Wer den spannenden 1.Teil lesen möchte, kann dies gerne hier tun!

Das Grundstück und unser Haus

Das Auswandern in ein anderes Land kann Fluch und Segen zugleich sein, im Speziellen wenn die Fremdsprachenkenntnisse, «jedno pivo, prosim – ein Bier, bitte», nicht übersteigen. Aber das ist nur ein Teil, am Schlimmsten sind die Automatismen und Gewohnheiten, die einen so schön jahrelang begleitet haben.

Das Tschechien des Jahres 1999 war ganz anders als das, was man von der Schweiz her gewohnt war. Die Lebensmittelgeschäfte hatten ein überschaubares Warenangebot und mir völlig unbekannte Produktnamen. Dafür gab es Eisenwarengeschäfte mit Haushalts- und Gartenartikeln, die an Großmutters Zeit erinnerten, was sich jedoch noch als Glücksfall heraus stellen sollte. Der Gang durch die Amtsstuben, Finanzamt, Polizei, Anmeldeamt: Eine Geduldsprobe. Amtsstunden waren nur am Montag und Mittwoch, was zu sehr langen Wartezeiten- und Schlangen führte. Das zweites Wort, das ich sehr schnell lernte, war: „žádost“, was „ der Antrag“ bedeutet. Ohne den geht in Tschechien nämlich fast nichts.  An dem Wort žádost sieht man die komischen Zeichen über gewissen Buchstaben, diese können in einigen Fällen zu echten Zungenbrechern ausarten und waren für mich eine sehr hohe Herausforderung.
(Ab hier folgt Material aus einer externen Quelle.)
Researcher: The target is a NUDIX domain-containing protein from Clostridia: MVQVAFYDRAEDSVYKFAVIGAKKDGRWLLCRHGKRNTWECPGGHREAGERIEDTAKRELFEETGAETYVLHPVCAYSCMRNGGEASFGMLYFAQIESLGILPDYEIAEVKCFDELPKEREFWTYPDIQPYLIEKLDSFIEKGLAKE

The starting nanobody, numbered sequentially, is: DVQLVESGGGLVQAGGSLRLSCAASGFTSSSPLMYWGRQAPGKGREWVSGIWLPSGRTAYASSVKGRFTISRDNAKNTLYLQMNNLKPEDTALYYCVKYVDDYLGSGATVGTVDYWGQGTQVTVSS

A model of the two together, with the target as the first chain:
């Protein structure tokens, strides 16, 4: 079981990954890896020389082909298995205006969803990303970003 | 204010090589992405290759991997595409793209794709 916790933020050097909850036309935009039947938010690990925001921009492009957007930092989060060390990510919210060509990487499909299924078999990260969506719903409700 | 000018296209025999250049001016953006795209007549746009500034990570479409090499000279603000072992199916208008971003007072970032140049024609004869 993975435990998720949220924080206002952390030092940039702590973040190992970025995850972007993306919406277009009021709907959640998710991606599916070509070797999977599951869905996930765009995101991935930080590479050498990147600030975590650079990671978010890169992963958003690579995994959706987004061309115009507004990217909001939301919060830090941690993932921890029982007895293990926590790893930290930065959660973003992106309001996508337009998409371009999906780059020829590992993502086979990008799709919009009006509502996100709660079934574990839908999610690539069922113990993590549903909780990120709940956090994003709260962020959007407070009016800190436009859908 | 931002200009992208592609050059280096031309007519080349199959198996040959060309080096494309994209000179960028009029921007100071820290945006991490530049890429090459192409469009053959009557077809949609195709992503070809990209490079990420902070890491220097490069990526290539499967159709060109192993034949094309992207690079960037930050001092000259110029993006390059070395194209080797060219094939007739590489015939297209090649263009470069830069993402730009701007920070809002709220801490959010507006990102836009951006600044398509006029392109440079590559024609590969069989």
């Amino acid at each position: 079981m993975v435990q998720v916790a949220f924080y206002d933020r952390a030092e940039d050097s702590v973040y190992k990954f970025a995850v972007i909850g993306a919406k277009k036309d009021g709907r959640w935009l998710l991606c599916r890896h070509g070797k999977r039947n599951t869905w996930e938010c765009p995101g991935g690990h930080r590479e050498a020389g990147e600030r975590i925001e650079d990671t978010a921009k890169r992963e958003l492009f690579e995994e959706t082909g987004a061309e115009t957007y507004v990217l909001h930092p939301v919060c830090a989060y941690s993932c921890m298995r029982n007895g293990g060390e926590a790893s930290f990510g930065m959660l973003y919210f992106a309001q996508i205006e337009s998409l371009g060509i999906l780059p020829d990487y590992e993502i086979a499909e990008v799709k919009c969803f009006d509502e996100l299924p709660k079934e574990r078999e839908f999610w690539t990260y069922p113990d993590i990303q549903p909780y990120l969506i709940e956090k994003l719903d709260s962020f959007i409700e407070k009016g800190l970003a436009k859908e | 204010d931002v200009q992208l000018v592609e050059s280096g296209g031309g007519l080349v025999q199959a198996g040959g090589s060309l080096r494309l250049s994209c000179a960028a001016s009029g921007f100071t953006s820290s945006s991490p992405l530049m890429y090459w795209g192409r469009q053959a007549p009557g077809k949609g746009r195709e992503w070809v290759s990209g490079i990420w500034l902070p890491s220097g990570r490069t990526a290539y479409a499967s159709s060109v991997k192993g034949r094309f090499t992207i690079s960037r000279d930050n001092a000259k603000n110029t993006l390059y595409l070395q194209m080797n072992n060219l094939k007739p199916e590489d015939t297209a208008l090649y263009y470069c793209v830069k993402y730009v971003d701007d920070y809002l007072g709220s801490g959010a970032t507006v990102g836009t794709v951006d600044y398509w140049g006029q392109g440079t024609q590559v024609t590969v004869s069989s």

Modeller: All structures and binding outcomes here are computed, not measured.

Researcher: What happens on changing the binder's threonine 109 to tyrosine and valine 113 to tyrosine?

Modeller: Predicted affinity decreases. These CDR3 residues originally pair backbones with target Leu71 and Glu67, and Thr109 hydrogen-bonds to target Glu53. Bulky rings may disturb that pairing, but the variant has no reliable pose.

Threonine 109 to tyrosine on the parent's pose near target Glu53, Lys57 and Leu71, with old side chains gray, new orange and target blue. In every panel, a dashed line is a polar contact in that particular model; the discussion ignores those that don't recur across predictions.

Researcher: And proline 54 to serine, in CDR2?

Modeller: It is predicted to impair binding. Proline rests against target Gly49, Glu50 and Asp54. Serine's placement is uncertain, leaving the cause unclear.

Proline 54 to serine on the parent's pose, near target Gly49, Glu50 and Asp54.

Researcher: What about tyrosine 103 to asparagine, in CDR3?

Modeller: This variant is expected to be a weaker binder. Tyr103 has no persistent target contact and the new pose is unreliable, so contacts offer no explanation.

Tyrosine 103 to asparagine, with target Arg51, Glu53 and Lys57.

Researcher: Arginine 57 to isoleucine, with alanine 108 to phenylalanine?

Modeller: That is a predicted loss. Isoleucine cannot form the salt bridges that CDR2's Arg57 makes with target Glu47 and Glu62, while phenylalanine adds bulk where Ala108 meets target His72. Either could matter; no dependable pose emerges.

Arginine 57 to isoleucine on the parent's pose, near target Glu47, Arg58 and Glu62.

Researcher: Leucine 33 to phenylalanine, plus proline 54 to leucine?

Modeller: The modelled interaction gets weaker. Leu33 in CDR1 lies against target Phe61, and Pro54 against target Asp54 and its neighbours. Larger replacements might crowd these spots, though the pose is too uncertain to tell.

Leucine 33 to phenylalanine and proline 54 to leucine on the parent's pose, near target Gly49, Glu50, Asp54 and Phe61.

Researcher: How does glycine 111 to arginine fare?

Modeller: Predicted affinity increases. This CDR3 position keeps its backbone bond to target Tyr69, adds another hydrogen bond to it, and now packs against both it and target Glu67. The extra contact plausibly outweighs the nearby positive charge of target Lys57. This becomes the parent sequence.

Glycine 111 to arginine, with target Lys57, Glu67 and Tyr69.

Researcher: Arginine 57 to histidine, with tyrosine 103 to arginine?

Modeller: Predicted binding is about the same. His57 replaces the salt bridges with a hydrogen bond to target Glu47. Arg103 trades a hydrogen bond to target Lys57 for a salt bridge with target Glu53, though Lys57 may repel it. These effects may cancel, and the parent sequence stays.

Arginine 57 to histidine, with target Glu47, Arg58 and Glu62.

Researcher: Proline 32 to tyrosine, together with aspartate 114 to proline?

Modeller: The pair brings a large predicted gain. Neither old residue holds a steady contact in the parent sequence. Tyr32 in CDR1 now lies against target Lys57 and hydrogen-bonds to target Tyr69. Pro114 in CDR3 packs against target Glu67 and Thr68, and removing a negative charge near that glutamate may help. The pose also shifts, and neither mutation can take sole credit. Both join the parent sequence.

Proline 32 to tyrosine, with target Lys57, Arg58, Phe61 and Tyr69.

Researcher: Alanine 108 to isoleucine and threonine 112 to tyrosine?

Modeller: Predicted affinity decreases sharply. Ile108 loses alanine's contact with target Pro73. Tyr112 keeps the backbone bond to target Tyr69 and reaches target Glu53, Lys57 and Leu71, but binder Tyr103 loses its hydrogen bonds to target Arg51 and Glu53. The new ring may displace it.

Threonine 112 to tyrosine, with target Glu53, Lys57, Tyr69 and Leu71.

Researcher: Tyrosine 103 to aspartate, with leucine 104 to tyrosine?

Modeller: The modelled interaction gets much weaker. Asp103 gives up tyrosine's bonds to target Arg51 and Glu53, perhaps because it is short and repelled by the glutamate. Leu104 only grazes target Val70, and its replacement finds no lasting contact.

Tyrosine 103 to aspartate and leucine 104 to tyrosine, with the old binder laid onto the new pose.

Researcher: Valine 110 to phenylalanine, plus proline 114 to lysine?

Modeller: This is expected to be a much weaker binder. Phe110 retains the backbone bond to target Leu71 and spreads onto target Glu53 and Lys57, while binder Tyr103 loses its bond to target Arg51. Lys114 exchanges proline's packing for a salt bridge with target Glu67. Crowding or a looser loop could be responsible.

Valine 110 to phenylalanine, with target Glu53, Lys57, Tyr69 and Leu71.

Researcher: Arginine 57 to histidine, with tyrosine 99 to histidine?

Der Grundstückskauf gestaltete sich um Einiges komplizierter als wir uns das ausgedacht hatten. Da war es einmal zu klein, dann die falsche Region, oder ein Fantasiepreis. Dann endlich nach einem dreiviertel Jahr hatten wir es gefunden, 1 Hektar mit ein paar vor dem Verfall stehenden Gebäuden und einer Scheune, das Ganze zu einem kleinen Hof geformt. Eine kleine tschechische Unsitte störte uns aber. Die eine Hinterseite eines Gebäudes war die Grundstückgrenze, nicht gerade das Optimum. Also Verhandlungen mit zwei verschiedenen Parteien, wenn – ja wenn da nicht noch ein weiterer Wunsch gewesen wäre. Eine Wiese mit ca.  3000 m² würde optimal zu unserem Objekt der Begierde passen. Also wenn schon, denn schon, wieder Verhandlungen mit drei Parteien. Auch diese Klippe meisterten wir und nach vier Wochen Warten auf die Grundstückübertragung, waren wir stolze Besitzer von einigen Hektaren, ein paar, dem Verfall nahestehenden Gebäuden, zwei Scheunen und zwei Trinkwasser Brunnen. 2.5 Hektaren planten wir zu bewirtschaften, den Rest haben wir verpachtet.

Die Nebengebäude teilrenovieren, unbrauchbare Wohngebäude abreißen, Grundstück einzäunen, ehemalige Äcker zu Wiesen umwandeln, ca. 2.500 Laub- und Nadelbäume setzen, das alles war viel Arbeit und die Zeit verging wie im Flug. Durch die körperliche Arbeit draußen, bekam der vom Wohlstand leicht verformte Körper wieder die Ausmasse und Kraft, die an frühere Zeiten erinnerten. Das Zurechtformen des Grundstückes nach unseren Vorstellungen war ein Knochenjob! Das stand so nicht in unserer Selbstversorger-Bibel. Und dann endlich, nach einer kaum enden wollenden Zeit, stand auch unser neues Zuhause. Große Küche, Speisekammer, einige Zimmer und zwei Holzöfen. Die Unabhängigkeit vom Gas- bzw. Öllieferanten. Freiheit!